1. It may be Illegal
When you are living in the United States, Affordable Care Act (ACA) compels you to purchase insurance. Going without insurance for three months would force you to pay a penalty of $325 or 2% of your monthly income, whichever is higher. In developing countries, uninsured individuals have the option to purchase from private companies but laws are already drafted for completion. In cities like Jakarta, Indonesia and Bangkok, Thailand, more than half of their unemployed population goes uninsured.
2. If you are a full-time employee, your employer should provide you with insurance
Most companies require employees work for set period before benefits can be provided. It usually takes 3-6 months in a probationary period before regularization, by which insurance is given. It is in any law in any states and government to mandate to every employer to provide employee benefits.
3. Your parents may still be able to cover you
Individuals under the age of 26 can still be listed under their parents’ coverage. They can still cover even a modest premium cost.
4. You can do it alone
If you are not insured under your parents’ plan or purchasing insurance under your employer is not an option, you have the choice to purchase your own insurance from trusted private companies. If you are buying online, just make sure you are dealing with a legitimate company as there are a lot of scammers operating in the net. If you are looking for a sound advice, you can ask from consulting companies.
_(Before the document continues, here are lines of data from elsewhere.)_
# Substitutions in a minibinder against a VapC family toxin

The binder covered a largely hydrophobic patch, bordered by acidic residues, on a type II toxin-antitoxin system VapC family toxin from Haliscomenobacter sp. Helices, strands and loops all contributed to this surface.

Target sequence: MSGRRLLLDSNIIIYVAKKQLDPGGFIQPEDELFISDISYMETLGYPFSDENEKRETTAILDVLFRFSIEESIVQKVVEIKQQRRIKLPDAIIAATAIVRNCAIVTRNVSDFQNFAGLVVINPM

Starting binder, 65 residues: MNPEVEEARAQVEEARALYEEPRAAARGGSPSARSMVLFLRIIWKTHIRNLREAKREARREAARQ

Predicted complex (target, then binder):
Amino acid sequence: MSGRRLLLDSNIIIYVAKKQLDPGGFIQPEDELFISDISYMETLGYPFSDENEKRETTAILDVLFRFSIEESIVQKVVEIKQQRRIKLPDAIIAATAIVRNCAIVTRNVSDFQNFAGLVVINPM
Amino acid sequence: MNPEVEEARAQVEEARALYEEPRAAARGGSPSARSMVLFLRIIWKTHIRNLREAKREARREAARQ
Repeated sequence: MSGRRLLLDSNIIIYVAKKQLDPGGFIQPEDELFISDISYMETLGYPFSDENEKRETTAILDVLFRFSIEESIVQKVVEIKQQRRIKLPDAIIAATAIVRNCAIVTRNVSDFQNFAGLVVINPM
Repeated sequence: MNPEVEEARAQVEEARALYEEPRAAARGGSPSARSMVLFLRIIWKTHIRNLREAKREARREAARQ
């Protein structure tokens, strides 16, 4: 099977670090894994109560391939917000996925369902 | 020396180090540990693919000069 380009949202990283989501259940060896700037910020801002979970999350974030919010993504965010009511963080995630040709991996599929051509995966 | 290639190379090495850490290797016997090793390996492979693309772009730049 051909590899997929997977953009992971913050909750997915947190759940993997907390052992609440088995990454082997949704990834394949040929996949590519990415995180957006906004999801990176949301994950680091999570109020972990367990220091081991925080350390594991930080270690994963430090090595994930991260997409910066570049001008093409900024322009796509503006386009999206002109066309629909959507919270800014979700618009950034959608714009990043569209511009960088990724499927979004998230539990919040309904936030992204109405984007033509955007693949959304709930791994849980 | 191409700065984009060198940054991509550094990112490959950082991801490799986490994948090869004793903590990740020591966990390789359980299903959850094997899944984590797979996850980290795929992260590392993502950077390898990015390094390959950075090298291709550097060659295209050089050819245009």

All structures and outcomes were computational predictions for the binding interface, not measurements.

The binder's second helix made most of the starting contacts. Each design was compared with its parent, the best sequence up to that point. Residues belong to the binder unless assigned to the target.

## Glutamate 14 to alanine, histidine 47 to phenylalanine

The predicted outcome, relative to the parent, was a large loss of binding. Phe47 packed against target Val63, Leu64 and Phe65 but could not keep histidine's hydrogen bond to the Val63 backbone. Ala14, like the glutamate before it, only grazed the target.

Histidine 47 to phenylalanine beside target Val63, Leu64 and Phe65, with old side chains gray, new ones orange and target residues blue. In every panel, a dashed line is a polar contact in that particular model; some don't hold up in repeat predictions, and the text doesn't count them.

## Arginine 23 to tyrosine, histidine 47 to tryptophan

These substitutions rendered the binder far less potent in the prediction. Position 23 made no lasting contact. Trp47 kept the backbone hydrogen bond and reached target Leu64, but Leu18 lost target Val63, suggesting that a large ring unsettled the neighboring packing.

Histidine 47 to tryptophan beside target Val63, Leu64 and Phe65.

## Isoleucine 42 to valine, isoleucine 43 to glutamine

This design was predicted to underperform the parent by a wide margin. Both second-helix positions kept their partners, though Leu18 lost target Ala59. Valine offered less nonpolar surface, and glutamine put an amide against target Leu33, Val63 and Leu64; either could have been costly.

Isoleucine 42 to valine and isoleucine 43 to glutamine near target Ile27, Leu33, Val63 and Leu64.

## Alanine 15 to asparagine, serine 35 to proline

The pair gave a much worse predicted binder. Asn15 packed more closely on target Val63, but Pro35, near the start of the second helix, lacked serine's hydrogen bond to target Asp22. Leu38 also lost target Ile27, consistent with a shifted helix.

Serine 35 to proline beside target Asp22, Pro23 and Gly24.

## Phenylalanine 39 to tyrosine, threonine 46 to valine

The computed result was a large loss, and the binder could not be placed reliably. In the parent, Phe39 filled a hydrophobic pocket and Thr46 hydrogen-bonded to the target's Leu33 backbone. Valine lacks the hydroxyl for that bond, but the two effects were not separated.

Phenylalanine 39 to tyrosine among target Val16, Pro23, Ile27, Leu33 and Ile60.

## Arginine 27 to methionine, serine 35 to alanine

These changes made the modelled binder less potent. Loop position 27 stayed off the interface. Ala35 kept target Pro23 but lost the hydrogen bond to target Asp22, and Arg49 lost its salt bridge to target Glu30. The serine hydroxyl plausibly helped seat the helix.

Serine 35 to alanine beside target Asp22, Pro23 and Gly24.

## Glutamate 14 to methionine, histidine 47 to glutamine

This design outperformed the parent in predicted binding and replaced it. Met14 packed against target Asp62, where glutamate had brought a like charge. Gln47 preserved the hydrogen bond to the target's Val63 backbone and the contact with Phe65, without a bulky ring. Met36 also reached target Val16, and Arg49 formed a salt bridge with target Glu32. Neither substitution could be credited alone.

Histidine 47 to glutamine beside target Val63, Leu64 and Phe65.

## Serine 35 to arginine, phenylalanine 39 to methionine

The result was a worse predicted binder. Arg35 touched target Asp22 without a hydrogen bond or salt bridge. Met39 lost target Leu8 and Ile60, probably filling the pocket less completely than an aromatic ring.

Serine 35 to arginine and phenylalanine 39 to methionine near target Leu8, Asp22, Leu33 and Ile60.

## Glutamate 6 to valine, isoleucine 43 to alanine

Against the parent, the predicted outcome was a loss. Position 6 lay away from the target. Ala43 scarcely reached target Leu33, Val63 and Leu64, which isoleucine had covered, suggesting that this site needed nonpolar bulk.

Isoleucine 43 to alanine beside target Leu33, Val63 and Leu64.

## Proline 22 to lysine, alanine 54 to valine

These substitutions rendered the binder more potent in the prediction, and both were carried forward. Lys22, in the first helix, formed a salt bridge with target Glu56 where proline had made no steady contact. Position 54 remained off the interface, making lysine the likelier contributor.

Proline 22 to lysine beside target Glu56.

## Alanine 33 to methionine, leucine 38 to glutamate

Westhill Insurance Consulting is one of the longest running catalysts in insurance consulting and the staff can definitely guide you in buying from the best.
5. Know the Difference between HMO and PPO
Health Maintenance Organizations (HMO) and Preferred Provider Organization (PPO) are two different typed of health insurance. HMOs have lower premiums than PPO as its coverage is more limited. Doctors in HMO have to be in-network while in PPO, in-networks are more flexible and you have the option to see doctors outside of your coverage with extra coverage. Review the type you are insured into and make sure you know your coverage.